Natan Girma

Personal information
- Date of birth: 11 December 2001 (age 24)
- Height: 1.90 m (6 ft 3 in)
- Position: Midfielder

Team information
- Current team: Reggiana
- Number: 80

Youth career
- 0000–2021: Servette

Senior career*
- Years: Team / Apps / (Gls)
- 2021–2023: Sona / 24 / (2)
- 2023–: Reggiana / 75 / (13)

= Natan Girma =

Swiss footballer (born 2001)

Natan Girma (born 11 December 2001) is a Swiss professional footballer who plays as a midfielder for club Reggiana.

==Early life==
As a youth player, Girma joined the youth academy of Swiss side Servette. He captained the club's under-21 team. After that, he almost signed for German side Hannover 96. In 2021, he signed for Italian side Sona. He made twenty-four league appearances and scored two goals while playing for the club. In 2023, he signed for Italian side Reggiana.

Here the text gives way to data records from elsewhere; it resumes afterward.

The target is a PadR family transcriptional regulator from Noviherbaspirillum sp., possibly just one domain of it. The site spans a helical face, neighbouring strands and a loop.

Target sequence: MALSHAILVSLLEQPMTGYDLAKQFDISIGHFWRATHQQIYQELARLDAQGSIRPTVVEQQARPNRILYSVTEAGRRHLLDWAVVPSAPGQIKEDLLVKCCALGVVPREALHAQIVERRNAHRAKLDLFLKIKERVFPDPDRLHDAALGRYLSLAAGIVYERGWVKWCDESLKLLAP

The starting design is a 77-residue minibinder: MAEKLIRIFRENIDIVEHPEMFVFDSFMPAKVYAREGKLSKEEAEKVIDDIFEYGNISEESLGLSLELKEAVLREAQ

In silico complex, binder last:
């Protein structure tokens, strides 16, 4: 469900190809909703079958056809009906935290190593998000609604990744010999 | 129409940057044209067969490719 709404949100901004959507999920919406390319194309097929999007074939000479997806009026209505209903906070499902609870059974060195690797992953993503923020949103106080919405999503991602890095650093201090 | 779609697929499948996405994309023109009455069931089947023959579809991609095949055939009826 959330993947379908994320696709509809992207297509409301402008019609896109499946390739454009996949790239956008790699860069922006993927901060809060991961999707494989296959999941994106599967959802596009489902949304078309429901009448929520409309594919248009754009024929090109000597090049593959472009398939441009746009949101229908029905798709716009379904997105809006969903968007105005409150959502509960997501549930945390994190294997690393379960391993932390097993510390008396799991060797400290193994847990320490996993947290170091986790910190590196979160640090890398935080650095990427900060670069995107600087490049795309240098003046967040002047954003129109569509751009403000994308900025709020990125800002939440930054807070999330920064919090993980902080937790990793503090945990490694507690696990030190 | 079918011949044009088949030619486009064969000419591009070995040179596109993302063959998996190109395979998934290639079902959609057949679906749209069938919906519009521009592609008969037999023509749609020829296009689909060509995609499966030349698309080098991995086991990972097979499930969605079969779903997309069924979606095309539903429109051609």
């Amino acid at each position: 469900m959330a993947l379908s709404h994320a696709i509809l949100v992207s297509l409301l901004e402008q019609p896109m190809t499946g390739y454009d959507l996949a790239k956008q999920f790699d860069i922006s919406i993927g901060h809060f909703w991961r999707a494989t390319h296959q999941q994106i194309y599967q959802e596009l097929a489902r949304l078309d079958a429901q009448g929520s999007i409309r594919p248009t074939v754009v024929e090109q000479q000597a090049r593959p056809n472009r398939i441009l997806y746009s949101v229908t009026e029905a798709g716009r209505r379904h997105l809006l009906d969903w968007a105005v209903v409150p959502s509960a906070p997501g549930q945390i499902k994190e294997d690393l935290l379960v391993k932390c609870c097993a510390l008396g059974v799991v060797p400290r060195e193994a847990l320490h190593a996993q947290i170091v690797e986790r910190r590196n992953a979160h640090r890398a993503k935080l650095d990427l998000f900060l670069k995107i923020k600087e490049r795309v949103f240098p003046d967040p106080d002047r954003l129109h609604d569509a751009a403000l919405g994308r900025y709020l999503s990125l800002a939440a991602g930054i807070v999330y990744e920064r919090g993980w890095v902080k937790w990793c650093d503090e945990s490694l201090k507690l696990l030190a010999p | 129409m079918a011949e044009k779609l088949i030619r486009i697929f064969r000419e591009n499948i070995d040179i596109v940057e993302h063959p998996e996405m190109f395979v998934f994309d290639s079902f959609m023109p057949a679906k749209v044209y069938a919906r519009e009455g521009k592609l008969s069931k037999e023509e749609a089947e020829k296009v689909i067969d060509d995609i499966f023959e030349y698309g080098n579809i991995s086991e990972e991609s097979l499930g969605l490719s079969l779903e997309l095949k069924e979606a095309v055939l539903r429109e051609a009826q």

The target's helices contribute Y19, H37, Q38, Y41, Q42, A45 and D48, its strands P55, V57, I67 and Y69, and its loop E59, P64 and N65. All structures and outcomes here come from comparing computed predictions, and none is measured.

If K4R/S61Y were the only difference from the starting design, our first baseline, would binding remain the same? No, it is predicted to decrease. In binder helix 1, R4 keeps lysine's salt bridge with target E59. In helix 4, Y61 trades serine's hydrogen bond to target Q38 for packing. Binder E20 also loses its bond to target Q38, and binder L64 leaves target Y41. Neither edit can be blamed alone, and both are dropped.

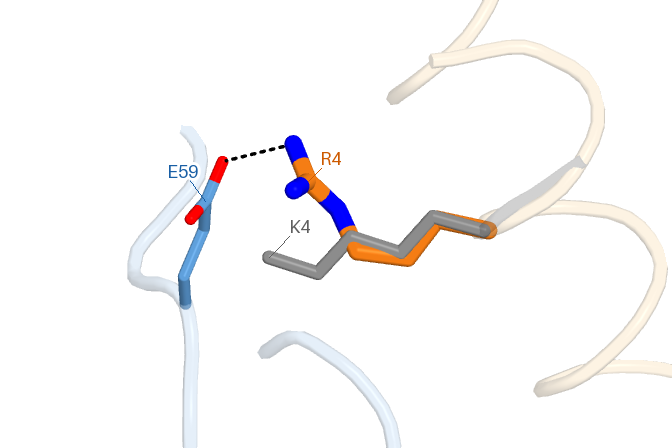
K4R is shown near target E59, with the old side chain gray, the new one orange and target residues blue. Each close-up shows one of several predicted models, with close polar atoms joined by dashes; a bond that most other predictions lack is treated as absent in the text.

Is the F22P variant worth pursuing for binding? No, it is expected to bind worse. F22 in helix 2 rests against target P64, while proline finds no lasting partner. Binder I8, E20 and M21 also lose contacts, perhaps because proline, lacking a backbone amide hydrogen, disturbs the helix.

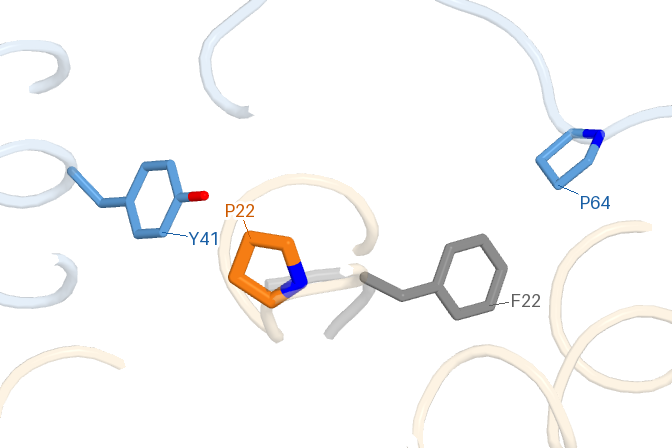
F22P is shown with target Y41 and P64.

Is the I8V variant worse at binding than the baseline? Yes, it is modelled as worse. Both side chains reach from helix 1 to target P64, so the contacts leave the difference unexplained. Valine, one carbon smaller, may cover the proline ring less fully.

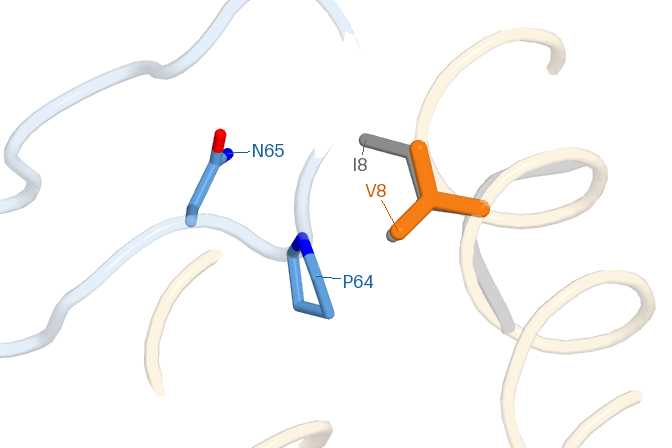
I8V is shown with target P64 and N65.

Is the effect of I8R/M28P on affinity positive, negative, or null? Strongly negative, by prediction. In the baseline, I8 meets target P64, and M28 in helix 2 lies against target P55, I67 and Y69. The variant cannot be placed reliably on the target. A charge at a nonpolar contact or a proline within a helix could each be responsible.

Girma was born on 11 December 2001. He is a native of Vaud, Switzerland. He has regarded Brazil international Ronaldinho as his football idol. He started playing football at the age of four. Girma was born to a footballer father. He obtained Eritrean citizenship.

==Style of play==

Girma mainly operates as a midfielder. He specifically operates as an attacking midfielder. He can also operate as a central midfielder or as a winger. He is right-footed. He is known for his speed. He has been described as "has a lot of agility and light-footedness, coupled with... qualities in one-on-one situations... attacks deep without hesitation and is always looking to move forward".